Date of Award

6-11-2012

Document Type

Dissertation

Degree Name

Doctor of Philosophy (PhD)

Department

Criminology

First Advisor

Jennifer Roberts, Ph.D.

Second Advisor

Kathleen J. Hanrahan, Ph.D.

Third Advisor

Jennifer L. Gossett, Ph.D.

Fourth Advisor

Timothy Austin, Ph.D.

Abstract

This study examined the relationship between digital piracy and social learning theory. To the knowledge of this researcher, only one study had tested a full model of social learning theory in relation to digital piracy (Skinner and Fream, 1997). The current study expanded on past work by testing all four components of social learning theory (differential association, differential reinforcement, imitation, definitions). In addition, to being a full test of the theory this dissertation made many additional contributions to the literature; including the creation of new neutralization techniques (DRM defiance, and claim of future patronage), and the examination of the influence of online sources of social learning on digital piracy.

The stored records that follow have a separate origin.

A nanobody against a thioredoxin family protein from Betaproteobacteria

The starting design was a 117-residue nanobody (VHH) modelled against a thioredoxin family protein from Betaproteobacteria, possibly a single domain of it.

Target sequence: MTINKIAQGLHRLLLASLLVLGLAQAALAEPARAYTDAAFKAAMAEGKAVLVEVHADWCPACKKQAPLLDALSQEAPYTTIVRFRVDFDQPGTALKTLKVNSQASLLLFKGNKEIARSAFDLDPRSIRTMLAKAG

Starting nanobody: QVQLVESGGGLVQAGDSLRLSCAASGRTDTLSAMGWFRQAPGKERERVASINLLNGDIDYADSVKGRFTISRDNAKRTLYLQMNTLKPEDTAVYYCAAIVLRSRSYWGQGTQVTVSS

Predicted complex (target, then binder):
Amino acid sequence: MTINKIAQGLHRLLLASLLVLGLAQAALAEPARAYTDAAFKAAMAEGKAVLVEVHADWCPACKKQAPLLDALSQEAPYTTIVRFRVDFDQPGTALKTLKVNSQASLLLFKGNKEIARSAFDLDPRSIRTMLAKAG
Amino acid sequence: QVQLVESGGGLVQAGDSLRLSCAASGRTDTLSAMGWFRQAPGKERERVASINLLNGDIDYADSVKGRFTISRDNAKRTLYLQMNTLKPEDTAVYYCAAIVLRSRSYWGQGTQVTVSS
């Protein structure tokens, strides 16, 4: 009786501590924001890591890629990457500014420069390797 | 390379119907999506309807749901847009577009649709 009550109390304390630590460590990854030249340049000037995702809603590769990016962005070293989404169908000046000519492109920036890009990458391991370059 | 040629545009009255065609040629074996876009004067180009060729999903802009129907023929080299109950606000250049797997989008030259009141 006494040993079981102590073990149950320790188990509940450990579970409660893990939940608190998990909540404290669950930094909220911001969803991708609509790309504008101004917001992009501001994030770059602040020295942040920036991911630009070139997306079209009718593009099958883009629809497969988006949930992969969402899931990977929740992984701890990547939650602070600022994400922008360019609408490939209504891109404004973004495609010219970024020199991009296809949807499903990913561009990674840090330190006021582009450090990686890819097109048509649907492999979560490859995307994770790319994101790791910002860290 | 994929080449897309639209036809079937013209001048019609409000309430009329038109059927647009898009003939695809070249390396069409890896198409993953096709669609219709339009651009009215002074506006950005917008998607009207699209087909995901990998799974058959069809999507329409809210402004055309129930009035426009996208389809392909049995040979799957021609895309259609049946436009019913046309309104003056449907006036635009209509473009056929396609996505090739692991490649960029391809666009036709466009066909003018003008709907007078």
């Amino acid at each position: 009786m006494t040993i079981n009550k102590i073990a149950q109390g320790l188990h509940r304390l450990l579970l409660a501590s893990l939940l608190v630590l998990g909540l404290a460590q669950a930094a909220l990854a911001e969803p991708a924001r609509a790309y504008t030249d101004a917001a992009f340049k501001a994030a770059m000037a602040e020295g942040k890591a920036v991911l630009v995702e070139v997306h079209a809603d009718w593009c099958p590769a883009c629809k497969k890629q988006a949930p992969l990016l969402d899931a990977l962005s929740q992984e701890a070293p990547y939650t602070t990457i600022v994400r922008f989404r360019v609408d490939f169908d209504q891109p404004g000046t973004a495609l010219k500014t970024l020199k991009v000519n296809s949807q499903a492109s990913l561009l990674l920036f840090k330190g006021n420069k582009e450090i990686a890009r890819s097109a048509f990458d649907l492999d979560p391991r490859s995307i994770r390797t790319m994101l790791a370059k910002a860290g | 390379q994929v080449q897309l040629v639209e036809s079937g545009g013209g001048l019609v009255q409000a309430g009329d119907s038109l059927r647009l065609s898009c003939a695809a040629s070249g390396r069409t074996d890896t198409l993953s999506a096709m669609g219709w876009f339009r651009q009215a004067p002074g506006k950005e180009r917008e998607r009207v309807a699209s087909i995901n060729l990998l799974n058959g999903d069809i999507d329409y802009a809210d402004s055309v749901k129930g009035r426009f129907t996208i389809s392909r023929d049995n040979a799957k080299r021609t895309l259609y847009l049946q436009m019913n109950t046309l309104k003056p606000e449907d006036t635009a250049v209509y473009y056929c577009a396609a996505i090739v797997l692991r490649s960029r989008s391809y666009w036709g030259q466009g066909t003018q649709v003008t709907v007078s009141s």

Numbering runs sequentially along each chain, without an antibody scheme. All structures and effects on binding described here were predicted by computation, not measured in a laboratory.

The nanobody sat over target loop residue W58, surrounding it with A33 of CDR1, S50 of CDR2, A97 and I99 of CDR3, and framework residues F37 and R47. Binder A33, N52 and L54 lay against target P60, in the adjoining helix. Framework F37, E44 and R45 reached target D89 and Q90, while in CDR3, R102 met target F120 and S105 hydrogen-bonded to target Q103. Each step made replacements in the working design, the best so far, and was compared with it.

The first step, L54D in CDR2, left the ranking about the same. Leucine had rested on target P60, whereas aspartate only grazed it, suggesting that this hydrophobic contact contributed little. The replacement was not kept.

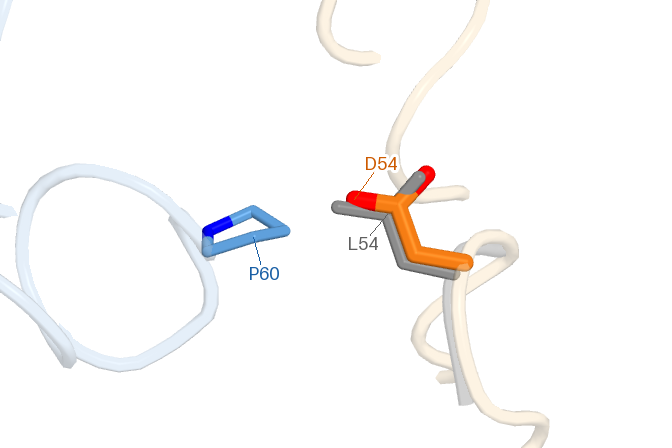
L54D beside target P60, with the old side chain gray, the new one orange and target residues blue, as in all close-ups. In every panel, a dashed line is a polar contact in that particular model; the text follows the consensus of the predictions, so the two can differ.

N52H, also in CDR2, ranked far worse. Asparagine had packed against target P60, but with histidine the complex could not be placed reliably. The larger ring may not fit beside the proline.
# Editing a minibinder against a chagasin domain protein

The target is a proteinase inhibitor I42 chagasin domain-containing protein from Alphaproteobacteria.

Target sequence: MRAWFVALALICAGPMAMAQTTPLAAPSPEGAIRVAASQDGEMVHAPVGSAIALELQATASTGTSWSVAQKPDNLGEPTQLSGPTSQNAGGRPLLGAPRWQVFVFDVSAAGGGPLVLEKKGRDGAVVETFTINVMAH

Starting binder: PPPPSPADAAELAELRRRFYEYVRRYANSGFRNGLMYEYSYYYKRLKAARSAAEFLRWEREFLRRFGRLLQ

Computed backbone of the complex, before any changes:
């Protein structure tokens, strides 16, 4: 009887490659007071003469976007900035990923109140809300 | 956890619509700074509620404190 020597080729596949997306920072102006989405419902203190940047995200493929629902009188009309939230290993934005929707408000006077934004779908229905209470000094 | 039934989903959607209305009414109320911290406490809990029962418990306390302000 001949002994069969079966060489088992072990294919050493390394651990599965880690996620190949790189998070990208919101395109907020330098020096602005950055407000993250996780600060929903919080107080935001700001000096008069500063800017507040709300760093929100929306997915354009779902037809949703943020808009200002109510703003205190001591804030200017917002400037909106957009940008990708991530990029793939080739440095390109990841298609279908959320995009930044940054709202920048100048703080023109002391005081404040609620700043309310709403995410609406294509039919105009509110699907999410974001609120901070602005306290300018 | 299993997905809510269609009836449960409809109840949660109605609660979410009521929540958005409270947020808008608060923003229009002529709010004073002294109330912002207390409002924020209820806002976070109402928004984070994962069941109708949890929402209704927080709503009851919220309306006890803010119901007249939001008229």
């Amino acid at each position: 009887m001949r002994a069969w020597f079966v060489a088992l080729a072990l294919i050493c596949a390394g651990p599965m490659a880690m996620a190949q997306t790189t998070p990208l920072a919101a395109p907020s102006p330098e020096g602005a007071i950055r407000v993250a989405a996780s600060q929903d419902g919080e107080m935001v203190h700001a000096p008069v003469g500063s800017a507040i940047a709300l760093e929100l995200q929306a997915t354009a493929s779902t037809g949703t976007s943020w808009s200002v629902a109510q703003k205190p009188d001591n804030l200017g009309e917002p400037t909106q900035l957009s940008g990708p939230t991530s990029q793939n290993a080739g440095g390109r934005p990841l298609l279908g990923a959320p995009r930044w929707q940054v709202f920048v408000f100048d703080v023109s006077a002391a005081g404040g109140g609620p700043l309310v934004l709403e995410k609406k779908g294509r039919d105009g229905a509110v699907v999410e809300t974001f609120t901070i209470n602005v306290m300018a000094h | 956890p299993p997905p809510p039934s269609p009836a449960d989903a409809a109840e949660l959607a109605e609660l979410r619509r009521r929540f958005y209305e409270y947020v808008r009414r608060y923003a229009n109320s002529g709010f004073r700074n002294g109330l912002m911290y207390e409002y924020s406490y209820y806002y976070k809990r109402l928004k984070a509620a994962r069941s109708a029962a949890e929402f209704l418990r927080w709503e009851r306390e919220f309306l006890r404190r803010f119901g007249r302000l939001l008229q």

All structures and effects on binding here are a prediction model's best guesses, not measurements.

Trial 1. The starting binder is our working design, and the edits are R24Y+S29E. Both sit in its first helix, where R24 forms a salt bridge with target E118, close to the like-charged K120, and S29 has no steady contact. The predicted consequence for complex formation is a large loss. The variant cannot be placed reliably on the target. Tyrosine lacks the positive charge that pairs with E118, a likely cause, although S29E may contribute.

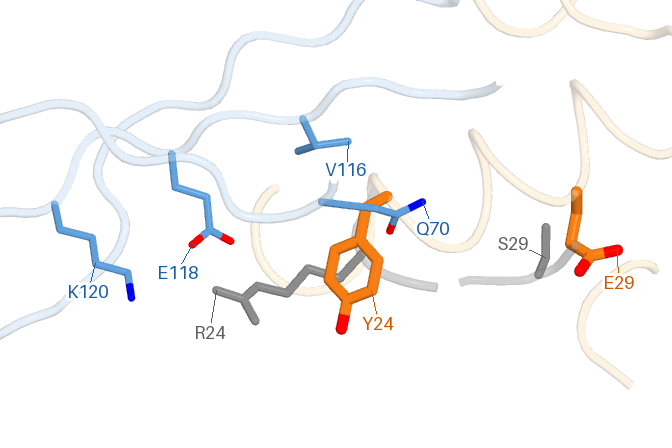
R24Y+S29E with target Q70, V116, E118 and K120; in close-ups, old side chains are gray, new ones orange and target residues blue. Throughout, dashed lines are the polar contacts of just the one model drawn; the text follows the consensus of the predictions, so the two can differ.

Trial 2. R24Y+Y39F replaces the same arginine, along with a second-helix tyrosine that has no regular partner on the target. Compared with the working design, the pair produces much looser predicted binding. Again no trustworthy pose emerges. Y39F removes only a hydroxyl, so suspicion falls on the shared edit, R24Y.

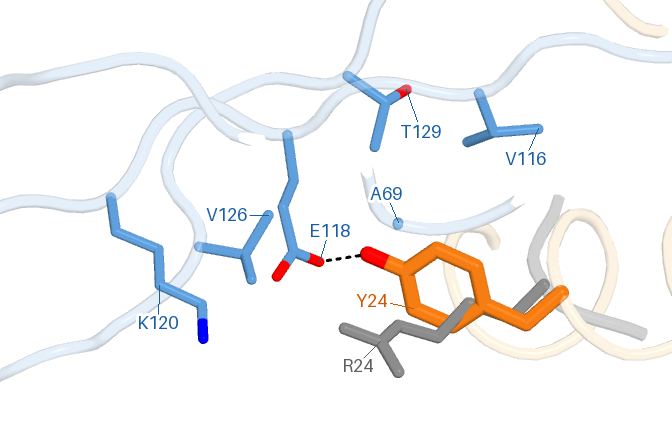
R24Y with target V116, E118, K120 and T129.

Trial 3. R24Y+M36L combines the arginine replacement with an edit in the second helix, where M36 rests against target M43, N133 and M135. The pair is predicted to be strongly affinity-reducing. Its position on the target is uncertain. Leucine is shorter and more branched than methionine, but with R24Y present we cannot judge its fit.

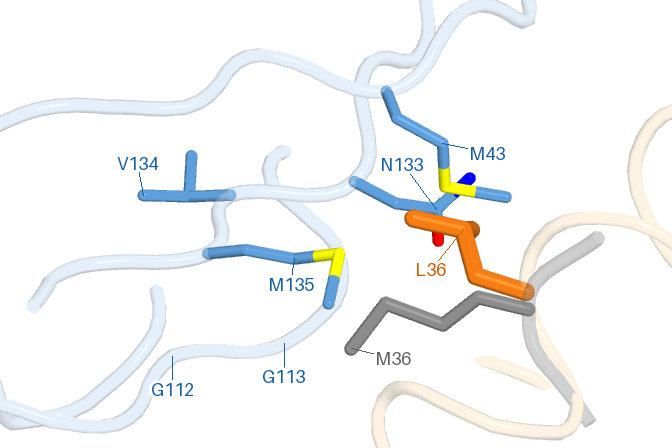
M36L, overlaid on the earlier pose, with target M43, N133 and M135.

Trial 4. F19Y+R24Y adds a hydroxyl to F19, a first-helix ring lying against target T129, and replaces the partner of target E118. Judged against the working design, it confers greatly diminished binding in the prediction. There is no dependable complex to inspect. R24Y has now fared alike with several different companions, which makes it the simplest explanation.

Very few studies have examined online social learning in the past (Holt and Copes, 2010, Hinduja and Ingram, 2009). Data for the study was collected through the use of an online survey. The survey was administered via email to a random sample of college students at two eastern universities. The results from this study suggested that offline sources of differential association have a stronger influence on digital piracy than online sources. However, online sources of differential association were also important predictors of digital piracy in multiple models. Other important predictors of digital piracy included positive reinforcement and various neutralization techniques, including one of the new neutralization techniques created for this study.